Nick Evans , Jan 12, 2005; 08:24 a.m.


I have several scanned images and some of them have noticable grain in the sky or older images have grain across the image.

So using Photoshop how do you go about reducing or removing the grain from the images?




Beau Hooker , Jan 12, 2005; 08:36 a.m.

Hi Nick, I think the *best* way is to download a copy of NeatImage or Noise Ninja - I believe they have evaluation copies. They can do truly amazing things. If you want to stick with Photoshop, here are a couple of suggestions:

1) Identify the channel that has the most noise and either use gaussian blur or one of the noise filters (like dust and scratches) to blur that one channel. Many times the noisest channel is the blue channel, but not always. This is usually preferable to blurring all three channels

2) I've had mixed results with this method but you can try it: Convert your image to Lab Color Mode (Image>Convert to profile>Lab Color) Apply a gaussian blur to the A and B channels (try 1.5 pixels to start) Be sure to leave the Luminosity channel alone. Convert back to RGB.

Again, nothing that I'm aware of in Photoshop can touch NeatImage. Give it a look. Good luck!

Jean-Baptiste Queru , Jan 12, 2005; 11:50 a.m.

Typically, I'll select the areas of plain color on which I want to reduce grain, with some margins around (reduce selection by a few pixels), then apply a 2-pixel median filter followed by a small gaussian blur.

On the whole image, a 1-pixel median filter is usually enough for my taste.

Those aren't advanced tools, though, and they are probably not able to provide results as good as specialized solutions.

Steve Dunn , Jan 12, 2005; 02:13 p.m.

It may depend on what version of Photoshop you're using.

In my old copy of Photoshop LE 4.0, I used to use despeckle (sometimes multiple times on backgrounds, but no more than once on the subject since it tends to remove actual details as well as noise) and, for backgrounds that should be blurry, Gaussian blur. I was never truly happy with the results.

Photoshop Elements 3.0 has a noise removal tool built in. It's not perfect, and I'm sure Noise Ninja et al. do a better job, but at least Elements' tool is configurable, unlike the despeckle tool. So far, I've only used it on film scans (2720 dpi) from 400UC and NPH, but I've been reasonably pleased with the results. And I can still use despeckle and/or Gaussian blur as needed.

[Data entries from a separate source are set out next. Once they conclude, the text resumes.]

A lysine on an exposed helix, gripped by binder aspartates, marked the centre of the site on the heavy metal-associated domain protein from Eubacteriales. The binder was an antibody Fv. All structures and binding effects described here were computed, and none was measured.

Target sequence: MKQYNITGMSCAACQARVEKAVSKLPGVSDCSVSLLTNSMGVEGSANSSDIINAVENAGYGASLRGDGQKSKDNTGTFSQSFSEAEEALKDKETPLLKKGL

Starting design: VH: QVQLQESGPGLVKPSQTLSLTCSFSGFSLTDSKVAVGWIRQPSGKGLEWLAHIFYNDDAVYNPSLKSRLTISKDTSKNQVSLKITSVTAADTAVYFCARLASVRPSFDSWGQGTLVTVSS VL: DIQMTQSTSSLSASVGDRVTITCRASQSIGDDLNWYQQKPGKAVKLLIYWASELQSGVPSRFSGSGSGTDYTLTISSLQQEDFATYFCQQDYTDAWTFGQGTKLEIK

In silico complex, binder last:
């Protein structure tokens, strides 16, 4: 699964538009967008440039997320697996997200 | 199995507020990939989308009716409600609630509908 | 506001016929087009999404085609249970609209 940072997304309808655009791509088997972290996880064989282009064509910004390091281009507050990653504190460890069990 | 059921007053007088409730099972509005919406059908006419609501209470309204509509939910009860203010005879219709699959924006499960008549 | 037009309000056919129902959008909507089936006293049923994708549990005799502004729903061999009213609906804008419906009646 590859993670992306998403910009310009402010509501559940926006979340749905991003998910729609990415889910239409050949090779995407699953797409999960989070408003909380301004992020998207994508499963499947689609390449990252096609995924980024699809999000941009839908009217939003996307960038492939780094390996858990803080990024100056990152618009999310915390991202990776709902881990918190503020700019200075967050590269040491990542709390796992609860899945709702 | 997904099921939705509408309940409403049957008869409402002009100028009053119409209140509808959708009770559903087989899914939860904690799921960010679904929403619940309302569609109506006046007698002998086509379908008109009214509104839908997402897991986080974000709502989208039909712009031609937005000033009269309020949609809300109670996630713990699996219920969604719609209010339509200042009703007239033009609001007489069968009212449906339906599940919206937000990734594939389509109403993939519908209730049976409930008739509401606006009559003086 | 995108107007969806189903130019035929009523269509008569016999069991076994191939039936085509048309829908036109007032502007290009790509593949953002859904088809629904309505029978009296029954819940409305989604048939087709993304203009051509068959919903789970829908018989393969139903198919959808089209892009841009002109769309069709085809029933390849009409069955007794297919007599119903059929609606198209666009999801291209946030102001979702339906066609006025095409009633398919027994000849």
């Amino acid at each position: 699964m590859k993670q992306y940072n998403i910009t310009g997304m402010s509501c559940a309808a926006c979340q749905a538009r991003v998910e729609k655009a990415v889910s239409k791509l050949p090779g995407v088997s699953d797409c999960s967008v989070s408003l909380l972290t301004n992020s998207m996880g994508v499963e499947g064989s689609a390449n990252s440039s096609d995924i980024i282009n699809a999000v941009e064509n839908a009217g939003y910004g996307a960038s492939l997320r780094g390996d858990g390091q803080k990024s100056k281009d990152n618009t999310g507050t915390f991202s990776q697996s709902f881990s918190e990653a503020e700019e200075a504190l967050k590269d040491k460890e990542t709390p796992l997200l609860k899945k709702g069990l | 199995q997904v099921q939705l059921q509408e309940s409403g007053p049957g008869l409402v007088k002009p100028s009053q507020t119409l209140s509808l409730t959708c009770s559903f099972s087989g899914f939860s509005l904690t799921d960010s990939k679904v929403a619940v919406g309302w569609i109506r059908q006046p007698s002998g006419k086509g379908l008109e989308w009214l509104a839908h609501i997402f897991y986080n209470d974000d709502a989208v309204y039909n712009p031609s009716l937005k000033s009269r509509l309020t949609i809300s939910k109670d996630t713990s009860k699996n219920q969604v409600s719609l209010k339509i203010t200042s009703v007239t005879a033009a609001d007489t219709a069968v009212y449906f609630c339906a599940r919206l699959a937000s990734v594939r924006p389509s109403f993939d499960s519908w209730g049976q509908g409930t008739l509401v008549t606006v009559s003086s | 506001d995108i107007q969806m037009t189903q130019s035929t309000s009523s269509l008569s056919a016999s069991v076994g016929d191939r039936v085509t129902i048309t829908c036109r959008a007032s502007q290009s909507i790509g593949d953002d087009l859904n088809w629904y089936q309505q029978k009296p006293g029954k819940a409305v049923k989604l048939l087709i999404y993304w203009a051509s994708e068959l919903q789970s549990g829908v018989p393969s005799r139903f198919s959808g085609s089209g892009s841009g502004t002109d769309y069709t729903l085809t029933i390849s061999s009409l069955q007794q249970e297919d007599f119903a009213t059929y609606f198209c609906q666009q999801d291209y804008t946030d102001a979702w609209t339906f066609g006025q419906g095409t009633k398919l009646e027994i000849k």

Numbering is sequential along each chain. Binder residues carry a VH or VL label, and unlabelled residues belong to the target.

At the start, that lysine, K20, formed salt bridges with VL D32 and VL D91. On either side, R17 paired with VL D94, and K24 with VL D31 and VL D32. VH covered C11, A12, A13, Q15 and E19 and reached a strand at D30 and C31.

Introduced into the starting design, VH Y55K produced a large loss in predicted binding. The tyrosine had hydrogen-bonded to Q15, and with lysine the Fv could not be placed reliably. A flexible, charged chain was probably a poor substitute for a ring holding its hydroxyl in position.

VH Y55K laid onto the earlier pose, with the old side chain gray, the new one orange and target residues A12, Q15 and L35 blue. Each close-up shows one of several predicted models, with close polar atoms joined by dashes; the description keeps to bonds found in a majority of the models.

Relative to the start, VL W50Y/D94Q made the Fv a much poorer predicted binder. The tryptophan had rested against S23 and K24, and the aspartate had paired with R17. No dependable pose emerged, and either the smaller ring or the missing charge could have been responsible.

I don't know for sure but I wouldn't be at all surprised if recent versions of the full Photoshop product include the noise removal tool as well. If your version of Photoshop has this tool, give it a shot and see how it works; you've already paid for it and it may do the job. If you're not happy, or if you want to try out the competition, Noise Ninja et al. have free trials you can download from their Web sites so you can determine if they're worth the money for your particular application.